◆ DATASET RECORDS ◆
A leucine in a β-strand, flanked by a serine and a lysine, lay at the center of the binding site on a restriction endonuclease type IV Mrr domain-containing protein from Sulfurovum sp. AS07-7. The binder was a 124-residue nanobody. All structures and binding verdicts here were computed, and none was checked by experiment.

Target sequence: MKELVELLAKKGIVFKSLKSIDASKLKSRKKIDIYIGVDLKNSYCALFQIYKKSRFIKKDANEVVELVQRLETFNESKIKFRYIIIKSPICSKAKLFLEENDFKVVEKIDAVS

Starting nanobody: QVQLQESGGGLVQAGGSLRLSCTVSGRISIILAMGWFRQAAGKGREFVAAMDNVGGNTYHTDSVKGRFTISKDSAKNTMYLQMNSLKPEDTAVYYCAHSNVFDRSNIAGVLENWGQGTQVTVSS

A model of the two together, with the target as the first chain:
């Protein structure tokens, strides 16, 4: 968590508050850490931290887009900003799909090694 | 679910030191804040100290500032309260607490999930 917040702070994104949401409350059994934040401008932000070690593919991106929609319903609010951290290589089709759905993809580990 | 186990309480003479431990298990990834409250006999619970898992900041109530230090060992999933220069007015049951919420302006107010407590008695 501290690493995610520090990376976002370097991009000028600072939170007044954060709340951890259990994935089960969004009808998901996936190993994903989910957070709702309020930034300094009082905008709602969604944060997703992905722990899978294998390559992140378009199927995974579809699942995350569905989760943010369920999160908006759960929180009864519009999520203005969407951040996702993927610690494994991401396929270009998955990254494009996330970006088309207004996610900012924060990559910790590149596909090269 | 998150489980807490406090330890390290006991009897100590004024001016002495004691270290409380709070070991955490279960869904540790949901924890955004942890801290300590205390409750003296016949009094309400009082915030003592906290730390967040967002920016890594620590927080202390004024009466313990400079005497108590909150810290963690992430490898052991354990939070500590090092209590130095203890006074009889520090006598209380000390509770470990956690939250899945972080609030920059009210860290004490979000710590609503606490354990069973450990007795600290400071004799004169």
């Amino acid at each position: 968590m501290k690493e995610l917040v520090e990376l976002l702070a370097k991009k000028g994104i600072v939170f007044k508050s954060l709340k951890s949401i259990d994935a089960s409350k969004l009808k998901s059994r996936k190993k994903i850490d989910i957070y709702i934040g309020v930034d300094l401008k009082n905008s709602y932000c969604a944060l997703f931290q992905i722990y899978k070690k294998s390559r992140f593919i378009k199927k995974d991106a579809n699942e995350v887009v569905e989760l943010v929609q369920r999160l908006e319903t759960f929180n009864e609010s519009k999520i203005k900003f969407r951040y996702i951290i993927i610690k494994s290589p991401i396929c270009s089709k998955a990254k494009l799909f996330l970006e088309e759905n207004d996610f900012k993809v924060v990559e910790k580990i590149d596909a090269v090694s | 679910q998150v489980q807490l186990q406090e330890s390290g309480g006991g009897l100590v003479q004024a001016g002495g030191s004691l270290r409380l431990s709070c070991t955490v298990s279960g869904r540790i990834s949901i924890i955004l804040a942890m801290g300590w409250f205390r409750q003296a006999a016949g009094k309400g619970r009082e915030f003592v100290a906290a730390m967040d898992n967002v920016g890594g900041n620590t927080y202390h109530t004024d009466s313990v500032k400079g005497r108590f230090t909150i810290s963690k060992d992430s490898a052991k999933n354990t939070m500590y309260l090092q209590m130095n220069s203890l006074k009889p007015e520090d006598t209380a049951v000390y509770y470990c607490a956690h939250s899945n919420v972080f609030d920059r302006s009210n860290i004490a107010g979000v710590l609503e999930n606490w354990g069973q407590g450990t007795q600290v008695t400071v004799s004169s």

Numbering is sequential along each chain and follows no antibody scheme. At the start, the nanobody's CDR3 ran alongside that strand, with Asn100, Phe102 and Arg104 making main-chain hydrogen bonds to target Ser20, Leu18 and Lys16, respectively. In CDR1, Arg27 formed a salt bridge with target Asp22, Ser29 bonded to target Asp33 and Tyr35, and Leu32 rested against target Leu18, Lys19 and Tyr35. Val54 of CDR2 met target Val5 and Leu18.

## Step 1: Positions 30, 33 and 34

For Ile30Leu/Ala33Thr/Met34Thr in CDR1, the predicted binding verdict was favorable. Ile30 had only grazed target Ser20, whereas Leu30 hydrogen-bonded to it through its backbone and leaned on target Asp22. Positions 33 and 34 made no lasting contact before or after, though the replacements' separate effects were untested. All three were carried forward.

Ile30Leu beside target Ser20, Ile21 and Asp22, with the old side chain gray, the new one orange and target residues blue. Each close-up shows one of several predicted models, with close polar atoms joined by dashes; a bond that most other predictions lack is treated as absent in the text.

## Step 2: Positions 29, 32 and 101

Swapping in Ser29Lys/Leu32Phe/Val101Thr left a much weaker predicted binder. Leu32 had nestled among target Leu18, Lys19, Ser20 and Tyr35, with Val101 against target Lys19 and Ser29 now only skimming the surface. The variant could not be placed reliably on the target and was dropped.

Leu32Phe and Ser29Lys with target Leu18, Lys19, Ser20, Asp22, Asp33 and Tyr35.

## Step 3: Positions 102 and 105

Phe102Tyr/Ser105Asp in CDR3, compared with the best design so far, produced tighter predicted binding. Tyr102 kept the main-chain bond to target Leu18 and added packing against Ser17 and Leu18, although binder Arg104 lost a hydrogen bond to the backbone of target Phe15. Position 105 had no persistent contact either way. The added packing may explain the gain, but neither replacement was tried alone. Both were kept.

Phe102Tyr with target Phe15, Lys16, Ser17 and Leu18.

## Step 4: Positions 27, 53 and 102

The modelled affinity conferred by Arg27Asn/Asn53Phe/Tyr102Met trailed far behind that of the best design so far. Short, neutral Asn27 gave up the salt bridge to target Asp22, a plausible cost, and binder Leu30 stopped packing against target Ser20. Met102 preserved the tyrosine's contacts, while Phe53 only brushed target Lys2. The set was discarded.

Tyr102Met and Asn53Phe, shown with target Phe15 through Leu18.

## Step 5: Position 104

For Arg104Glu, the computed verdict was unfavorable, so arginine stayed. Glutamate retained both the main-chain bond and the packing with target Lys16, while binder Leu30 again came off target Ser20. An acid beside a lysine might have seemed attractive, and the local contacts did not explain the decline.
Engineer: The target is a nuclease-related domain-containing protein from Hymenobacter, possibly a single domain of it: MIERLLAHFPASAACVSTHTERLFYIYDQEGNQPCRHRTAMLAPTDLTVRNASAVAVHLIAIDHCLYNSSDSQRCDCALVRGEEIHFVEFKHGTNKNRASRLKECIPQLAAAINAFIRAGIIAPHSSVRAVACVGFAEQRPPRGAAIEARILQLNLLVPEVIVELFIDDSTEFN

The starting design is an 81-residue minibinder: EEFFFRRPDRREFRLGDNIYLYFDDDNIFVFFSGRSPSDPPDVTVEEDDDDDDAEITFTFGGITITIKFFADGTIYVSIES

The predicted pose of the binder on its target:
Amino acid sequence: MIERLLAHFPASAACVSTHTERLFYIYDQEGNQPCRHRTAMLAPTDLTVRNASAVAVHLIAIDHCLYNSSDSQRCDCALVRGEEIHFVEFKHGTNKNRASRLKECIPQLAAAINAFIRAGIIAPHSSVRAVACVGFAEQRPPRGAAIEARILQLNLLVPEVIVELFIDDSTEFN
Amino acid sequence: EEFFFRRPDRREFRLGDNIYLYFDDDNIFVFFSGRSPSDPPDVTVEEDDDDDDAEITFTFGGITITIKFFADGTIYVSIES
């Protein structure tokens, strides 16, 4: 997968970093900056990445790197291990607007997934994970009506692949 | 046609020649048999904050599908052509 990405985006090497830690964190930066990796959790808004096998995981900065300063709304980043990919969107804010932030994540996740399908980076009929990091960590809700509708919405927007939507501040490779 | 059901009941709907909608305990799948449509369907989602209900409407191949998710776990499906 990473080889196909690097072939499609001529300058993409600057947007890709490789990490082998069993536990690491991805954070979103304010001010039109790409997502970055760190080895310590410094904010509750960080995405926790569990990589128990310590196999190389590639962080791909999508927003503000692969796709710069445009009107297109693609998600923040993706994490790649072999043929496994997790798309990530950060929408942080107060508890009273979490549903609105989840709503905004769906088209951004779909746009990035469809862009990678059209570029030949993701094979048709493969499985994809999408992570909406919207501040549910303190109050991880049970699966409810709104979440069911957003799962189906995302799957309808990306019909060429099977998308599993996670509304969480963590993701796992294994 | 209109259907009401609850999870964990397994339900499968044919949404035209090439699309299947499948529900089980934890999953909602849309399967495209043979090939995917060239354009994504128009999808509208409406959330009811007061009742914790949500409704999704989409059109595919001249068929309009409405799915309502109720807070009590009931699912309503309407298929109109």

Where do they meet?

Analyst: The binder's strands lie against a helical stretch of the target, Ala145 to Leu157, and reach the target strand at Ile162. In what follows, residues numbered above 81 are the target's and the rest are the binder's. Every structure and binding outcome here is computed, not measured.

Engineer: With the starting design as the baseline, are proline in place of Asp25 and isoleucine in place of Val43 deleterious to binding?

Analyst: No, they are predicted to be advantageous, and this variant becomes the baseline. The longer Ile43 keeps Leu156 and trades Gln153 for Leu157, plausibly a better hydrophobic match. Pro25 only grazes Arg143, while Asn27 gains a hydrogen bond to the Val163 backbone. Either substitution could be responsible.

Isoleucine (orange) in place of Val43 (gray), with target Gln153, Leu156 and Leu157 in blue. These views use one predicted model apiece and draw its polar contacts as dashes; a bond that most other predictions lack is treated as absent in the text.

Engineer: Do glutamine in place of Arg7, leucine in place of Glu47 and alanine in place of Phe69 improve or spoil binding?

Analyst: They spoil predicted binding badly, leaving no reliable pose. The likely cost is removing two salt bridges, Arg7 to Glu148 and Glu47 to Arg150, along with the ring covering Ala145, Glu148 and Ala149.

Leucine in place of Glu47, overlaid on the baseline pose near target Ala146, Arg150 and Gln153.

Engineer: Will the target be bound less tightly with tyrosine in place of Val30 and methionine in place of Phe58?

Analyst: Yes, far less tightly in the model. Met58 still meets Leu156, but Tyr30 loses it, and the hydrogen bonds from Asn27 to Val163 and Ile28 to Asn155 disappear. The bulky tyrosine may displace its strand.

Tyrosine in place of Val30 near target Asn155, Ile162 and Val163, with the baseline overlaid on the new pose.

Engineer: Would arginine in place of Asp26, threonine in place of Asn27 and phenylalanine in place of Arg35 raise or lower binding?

◆ WHAT IS REQUIRED ◆
Using the records above, copy word for word the line with "For Ile30Leu/Ala33Thr/Met34Thr in", the line with "Ile30Leu beside target", and every line between them.

◆ RESULT FOR THIS EXERCISE ◆
For Ile30Leu/Ala33Thr/Met34Thr in CDR1, the predicted binding verdict was favorable. Ile30 had only grazed target Ser20, whereas Leu30 hydrogen-bonded to it through its backbone and leaned on target Asp22. Positions 33 and 34 made no lasting contact before or after, though the replacements' separate effects were untested. All three were carried forward.

Ile30Leu beside target Ser20, Ile21 and Asp22, with the old side chain gray, the new one orange and target residues blue. Each close-up shows one of several predicted models, with close polar atoms joined by dashes; a bond that most other predictions lack is treated as absent in the text.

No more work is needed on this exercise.